Research
Digital integrated Systems form the backbone of today's socienty. Ubiquitous communication is essential, and we expect that the devices and services we use become more and more intelligent and ease our live. Our research field can be seen as matrix of domains and technology levels.
Research domains
Medical: The first domain where digitization is in full swing is medical. New devices are under development providing more sensors with a higher sensistivity. These sensors will allow the continuous monitoring of vital data, and the intelligent postprocessing and interpretation of the acquired data provides valuable data helpful for all of usis fall detection using a fingerring.
Automotive: Mobility and autonomous driving require sensor systems with advanced features. The time-of-flight LiDAR is one such system which is essential for generating a view of the streen, in addition to cameras and RADAR. Besides the advancing technology,
Technology: The group has been active in the IC design for a long time, and this is why the manufaturing and the test are core competences of the group.
Technology levels
Application: In the medical domain, we are working on fall detection of elderly people using a fingerring. This is challenging, because the hand moves much more than the center of the body which makes it difficult to distinguish movements. Sophisticated hardware and intelligent algorithms, both classical as well as Artificial Intelligence(AI)/Machine Learning(ML), must get together to master this challenge.

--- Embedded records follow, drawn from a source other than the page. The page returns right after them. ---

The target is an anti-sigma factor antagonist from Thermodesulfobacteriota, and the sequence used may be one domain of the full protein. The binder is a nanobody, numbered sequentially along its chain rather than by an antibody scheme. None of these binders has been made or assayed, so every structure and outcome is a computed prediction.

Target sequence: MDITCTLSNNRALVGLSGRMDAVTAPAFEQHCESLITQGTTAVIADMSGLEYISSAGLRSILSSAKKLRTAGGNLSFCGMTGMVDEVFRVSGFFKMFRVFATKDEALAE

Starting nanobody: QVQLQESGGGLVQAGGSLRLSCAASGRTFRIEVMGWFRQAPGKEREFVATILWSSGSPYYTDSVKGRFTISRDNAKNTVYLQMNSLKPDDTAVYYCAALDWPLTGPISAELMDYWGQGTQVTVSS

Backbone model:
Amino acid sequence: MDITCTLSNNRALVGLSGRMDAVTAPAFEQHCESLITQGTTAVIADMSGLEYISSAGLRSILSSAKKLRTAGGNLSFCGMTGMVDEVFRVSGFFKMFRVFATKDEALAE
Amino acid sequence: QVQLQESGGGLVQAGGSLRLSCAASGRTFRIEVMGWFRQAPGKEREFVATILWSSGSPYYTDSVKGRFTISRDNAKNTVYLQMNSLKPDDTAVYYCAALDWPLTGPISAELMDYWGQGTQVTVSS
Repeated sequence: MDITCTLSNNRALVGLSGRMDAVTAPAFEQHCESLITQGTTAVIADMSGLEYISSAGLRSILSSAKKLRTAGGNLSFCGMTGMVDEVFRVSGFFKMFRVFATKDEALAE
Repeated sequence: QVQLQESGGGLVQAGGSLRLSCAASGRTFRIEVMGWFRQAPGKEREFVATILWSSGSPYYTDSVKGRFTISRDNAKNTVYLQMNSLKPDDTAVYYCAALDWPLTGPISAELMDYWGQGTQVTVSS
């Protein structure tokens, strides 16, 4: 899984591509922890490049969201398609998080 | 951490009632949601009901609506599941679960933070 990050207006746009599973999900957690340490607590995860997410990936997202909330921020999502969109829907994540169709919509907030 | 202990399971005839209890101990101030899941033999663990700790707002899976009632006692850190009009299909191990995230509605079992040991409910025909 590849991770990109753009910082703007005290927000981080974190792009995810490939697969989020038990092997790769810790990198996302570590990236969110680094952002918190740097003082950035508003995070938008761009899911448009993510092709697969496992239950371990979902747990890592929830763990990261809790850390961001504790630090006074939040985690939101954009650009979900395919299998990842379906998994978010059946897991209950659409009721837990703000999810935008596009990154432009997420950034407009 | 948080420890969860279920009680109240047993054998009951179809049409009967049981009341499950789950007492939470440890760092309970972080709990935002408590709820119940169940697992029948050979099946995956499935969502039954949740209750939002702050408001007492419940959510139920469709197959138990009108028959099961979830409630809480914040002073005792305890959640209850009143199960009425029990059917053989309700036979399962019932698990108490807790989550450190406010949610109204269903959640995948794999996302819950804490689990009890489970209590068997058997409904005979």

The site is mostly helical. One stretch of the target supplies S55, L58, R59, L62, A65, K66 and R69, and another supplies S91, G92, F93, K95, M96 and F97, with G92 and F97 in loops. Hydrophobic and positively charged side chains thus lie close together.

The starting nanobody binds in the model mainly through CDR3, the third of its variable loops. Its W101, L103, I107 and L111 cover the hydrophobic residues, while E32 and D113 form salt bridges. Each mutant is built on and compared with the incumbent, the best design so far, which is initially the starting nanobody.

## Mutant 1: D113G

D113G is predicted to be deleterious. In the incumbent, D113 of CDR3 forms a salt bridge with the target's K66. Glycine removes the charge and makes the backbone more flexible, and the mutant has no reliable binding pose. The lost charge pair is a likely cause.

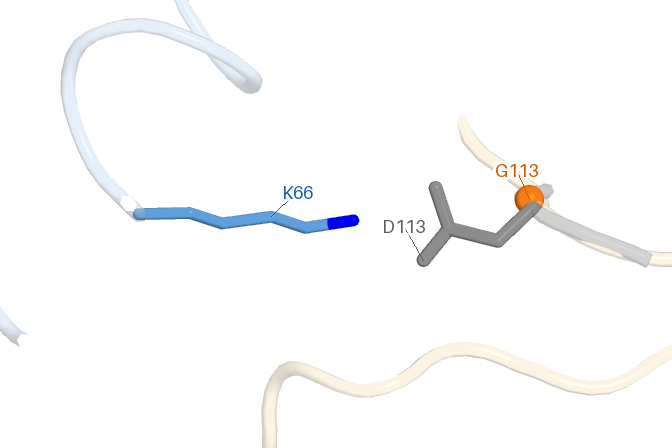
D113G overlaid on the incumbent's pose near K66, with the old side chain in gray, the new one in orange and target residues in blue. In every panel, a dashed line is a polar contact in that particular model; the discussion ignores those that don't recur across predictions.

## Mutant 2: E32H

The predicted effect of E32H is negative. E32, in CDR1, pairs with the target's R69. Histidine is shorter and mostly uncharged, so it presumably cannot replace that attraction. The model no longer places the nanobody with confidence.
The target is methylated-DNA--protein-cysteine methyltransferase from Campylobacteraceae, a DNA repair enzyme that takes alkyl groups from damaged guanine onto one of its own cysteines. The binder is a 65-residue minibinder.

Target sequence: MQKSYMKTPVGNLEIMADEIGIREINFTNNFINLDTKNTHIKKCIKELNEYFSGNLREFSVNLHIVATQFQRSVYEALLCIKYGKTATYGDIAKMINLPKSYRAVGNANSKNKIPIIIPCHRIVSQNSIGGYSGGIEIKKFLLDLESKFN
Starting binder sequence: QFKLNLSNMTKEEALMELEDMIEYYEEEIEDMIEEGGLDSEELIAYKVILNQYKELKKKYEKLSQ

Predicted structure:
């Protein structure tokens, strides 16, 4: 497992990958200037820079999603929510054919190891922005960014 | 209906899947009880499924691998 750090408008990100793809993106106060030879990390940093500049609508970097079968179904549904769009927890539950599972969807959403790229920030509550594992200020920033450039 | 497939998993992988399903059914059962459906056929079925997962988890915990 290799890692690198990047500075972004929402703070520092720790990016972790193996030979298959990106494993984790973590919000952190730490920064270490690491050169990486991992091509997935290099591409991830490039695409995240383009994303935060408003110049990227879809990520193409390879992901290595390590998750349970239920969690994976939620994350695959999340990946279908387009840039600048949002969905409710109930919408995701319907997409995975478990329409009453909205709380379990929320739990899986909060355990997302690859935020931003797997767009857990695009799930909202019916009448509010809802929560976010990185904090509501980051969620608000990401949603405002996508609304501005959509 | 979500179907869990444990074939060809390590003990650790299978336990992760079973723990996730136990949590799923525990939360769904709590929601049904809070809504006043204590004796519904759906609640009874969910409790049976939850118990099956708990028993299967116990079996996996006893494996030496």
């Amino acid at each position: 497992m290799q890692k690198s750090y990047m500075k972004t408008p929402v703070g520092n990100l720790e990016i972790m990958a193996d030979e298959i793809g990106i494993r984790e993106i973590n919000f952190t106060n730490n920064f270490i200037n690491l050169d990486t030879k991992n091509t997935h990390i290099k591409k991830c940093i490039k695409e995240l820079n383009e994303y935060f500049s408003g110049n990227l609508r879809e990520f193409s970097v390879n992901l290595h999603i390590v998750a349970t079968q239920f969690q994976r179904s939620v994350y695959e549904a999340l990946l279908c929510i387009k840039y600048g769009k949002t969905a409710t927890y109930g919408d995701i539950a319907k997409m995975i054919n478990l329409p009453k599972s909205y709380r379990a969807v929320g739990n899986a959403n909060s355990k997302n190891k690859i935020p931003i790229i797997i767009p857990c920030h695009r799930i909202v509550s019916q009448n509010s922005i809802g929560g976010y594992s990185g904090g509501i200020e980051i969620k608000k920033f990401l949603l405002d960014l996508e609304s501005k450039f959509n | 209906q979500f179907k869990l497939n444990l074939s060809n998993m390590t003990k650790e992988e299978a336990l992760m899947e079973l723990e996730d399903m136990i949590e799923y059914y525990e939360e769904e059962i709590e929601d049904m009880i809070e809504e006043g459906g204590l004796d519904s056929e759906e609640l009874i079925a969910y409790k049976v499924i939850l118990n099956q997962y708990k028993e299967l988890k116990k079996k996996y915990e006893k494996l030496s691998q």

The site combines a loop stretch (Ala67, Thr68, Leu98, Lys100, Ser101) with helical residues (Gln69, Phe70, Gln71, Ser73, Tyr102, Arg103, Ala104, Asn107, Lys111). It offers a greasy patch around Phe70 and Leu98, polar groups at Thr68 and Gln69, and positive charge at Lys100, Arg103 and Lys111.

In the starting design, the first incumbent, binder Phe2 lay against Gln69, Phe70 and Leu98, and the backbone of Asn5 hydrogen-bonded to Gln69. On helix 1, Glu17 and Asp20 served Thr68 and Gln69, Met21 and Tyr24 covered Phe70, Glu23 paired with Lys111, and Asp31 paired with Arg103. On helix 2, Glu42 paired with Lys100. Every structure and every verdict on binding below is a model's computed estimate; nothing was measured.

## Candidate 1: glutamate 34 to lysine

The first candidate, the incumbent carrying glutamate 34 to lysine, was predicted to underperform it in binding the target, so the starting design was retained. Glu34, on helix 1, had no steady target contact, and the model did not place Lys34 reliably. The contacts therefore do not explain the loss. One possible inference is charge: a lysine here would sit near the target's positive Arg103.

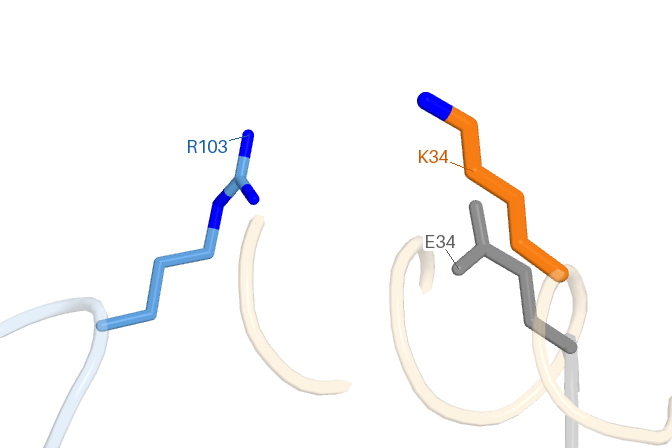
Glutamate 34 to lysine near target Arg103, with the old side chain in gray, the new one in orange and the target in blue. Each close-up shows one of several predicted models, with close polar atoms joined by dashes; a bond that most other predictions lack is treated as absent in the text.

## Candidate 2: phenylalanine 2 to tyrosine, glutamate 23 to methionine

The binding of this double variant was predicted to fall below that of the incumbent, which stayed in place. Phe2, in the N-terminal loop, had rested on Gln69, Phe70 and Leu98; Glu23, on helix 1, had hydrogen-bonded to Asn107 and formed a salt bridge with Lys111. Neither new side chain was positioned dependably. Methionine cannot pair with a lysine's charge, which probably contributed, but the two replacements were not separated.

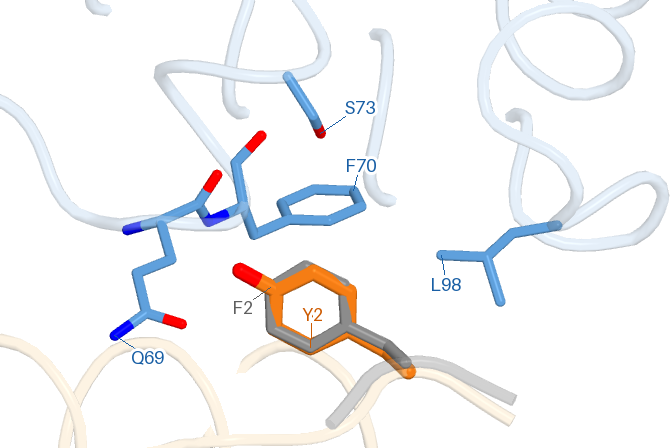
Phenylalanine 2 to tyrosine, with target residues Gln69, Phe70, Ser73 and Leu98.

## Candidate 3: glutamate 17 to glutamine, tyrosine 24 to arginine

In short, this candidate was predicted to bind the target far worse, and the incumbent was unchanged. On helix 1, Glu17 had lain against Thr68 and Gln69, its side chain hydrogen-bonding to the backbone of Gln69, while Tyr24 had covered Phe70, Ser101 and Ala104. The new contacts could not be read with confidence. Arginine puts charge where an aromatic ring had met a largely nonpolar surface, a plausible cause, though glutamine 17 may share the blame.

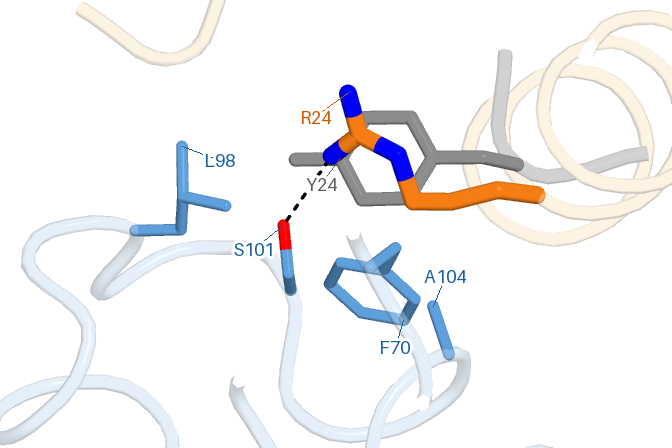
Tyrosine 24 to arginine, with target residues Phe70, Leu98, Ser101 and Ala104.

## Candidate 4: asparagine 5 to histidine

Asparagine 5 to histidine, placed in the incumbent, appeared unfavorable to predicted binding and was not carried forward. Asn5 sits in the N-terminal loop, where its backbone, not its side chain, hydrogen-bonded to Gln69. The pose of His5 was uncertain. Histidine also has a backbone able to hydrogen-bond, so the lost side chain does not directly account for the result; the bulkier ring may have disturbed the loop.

IC Design: A core comptence in teaching and research, IC design experience is the basis for the LIANDRI project, where we develop a high-speed/high-curent driver for controlling a power VCSEL. The driver is one of the most critical parts of a LiDAR system. Test of advanced systems means to master the challenge of stacked 3D systems. The 1838-2019 - IEEE Standard for Test Access Architecture for Three-Dimensional Stacked Integrated Circuits supporting the 3D test has been co-developed in our group. For improving an existing Electroimpedance Tomography (EIT) system, we are working on an advanced IC design which consumes less power than the senors unsing discrete components (EIT2Chip).
Technology Management: Manufacturing technology is the art of controlling a process with more than 600 subsequent steps. For the economic success it is essential to manufacture as many working ICs as possible. To predict the final yield, AI/ML methods are used which take into account the process data of previously manufactured devices and the information about the individual manufacturing steps. This approach requires the access to a manufactring database with huge amoiunts of data and is pursued in the iDev40 project.
Development Methodology: Besides the development of the technology it is also necessary to improve the way how systems are developed. Of course, the technical specifications are the core of all projects, but there are also many non functional constraints which have to be met. One aspect is cost, where obsolescence is an upcoming problem, but also reliability estimation of hierarchical systems and life cycle cost become important. Another topic, supported by the European project TRUST-E, addresses the reliability and health of components, modules, and systems.
COR: Cost, Obsolescence, Reliability
These reserach projects are exectuted in close coooperation with other research institutions and industry. In many cases, national and European projects build the framework for doing this work.They are funded by Eureka clusters, ECSEL, or the German Ministry of Education and Reserach.